- Born: 8 December 1932 Kasumkent, Suleyman-Stalsky District, Dagestan ASSR, USSR
- Died: 22 January 2022 (aged 89) Moscow, Russia
- Occupations: actor, stage director
- Children: Madlen Dzhabrailova

= Rasmi Djabrailov =

Russian actor and stage director (1932–2022)

Rasmi Khalidovich Djabrailov (Расми Халидович Джабраилов; 8 December 1932 — 22 January 2022) was a Russian actor and stage director.

== Biography ==
Rasmi Djabrailov was born on 8 December 1932.

He graduated from the actor's faculty at GITIS in 1955, then entered the director's faculty there and graduated in 1961. While studying, he worked at the S. Stalsky Lezgi Drama Theatre in Derbent.

For two years he worked in Tajikfilm as a second director. He was also director of the Dagestan Russian theatre in Makhachkala and chief director of the Dargin theatre in Izberbash.

In 1962 he began his film career, appearing in the film Possessed by Tahir Sabirov.

In 1963 he went to Tula, where he worked as a director at the Tula Academic Theatre.

Since 1964 he began working at the Taganka Theatre, where he played in Yuri Lyubimov's legendary productions of Mother, The Fallen and the Living, The Good Person of Szechwan, as well as in other productions of the theatre.

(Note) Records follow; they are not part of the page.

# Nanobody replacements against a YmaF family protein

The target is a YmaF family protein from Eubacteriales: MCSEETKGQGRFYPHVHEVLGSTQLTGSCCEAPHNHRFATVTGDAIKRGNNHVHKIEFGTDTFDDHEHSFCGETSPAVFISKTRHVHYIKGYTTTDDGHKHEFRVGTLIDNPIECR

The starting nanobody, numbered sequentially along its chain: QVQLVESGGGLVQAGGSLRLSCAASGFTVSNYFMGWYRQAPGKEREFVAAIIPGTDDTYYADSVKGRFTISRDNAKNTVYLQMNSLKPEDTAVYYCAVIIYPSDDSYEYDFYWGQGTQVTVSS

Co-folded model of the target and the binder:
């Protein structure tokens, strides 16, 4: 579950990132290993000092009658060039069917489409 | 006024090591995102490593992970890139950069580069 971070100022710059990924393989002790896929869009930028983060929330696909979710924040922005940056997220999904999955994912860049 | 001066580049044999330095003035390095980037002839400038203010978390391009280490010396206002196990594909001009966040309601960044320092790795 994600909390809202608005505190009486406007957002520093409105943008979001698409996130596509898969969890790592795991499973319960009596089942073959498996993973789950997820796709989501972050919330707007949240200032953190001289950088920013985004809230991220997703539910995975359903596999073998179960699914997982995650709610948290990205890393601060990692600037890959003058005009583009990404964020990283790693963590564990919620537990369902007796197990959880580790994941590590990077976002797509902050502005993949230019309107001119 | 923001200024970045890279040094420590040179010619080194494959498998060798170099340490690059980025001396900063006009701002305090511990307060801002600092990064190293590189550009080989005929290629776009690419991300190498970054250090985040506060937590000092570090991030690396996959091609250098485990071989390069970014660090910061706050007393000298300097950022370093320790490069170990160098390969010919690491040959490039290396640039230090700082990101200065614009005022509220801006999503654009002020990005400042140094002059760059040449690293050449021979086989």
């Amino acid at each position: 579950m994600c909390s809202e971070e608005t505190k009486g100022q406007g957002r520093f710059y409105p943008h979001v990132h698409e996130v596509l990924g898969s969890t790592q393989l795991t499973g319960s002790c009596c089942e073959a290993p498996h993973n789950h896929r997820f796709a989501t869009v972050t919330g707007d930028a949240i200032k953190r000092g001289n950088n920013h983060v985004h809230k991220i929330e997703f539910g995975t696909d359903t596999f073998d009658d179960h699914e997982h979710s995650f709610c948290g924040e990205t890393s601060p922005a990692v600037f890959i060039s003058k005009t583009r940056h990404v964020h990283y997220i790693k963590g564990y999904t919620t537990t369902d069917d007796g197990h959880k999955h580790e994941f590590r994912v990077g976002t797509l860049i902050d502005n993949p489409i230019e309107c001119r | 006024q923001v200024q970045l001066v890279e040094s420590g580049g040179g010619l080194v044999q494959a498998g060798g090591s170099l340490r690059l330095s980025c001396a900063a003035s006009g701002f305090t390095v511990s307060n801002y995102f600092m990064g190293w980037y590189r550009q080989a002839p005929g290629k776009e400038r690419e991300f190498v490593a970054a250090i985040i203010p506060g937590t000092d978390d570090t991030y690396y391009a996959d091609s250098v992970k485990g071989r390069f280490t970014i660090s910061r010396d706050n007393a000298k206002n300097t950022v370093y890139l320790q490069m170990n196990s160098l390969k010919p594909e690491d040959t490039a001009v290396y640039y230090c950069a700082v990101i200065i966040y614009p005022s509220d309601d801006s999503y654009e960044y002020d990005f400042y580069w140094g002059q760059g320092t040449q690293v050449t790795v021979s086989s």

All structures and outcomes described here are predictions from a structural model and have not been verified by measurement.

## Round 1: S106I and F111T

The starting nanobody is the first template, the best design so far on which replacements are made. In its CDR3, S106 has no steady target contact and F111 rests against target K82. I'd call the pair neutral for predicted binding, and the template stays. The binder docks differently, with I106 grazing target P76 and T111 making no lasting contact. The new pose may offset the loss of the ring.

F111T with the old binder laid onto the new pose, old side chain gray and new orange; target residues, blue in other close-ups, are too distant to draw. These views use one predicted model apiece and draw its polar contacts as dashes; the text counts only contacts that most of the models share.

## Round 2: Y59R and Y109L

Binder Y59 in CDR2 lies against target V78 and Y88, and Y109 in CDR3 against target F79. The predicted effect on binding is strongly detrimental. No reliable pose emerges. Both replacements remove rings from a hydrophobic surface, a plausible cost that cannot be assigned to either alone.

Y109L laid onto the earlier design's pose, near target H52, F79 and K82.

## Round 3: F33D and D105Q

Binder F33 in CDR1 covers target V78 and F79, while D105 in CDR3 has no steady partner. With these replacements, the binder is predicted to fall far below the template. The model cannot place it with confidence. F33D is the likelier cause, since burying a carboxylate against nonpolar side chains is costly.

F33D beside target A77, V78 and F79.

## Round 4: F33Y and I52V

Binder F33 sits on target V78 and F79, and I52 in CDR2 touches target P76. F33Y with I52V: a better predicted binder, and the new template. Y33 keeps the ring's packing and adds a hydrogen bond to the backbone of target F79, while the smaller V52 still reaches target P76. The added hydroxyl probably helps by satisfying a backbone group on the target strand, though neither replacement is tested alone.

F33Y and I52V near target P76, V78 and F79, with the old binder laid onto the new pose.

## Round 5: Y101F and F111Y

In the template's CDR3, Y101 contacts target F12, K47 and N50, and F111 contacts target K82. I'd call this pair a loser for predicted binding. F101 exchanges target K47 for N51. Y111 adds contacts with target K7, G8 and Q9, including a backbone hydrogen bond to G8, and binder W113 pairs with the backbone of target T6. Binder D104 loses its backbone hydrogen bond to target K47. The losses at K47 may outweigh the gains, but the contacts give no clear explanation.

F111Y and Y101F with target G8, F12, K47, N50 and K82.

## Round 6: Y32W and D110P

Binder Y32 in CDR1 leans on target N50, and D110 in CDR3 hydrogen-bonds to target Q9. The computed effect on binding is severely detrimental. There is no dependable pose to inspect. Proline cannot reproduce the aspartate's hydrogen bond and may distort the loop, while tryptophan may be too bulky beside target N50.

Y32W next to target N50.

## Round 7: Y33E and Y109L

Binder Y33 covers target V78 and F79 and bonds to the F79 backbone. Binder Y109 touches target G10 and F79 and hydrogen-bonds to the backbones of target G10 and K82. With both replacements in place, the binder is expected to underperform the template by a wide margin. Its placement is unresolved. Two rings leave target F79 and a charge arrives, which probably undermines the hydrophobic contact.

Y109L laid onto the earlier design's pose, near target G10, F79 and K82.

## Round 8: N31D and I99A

In 1993 he became an artist of the Taganka Actors' Union.

He was declared an Honored Artist of the RSFSR in 1987.

In 2002 he joined the Mayakovsky Theatre, where he worked until the end of his life

Djabrailov died on 22 January 2022, at the age of 89 from COVID-19. He was buried at the Troyekurovskoye Cemetery.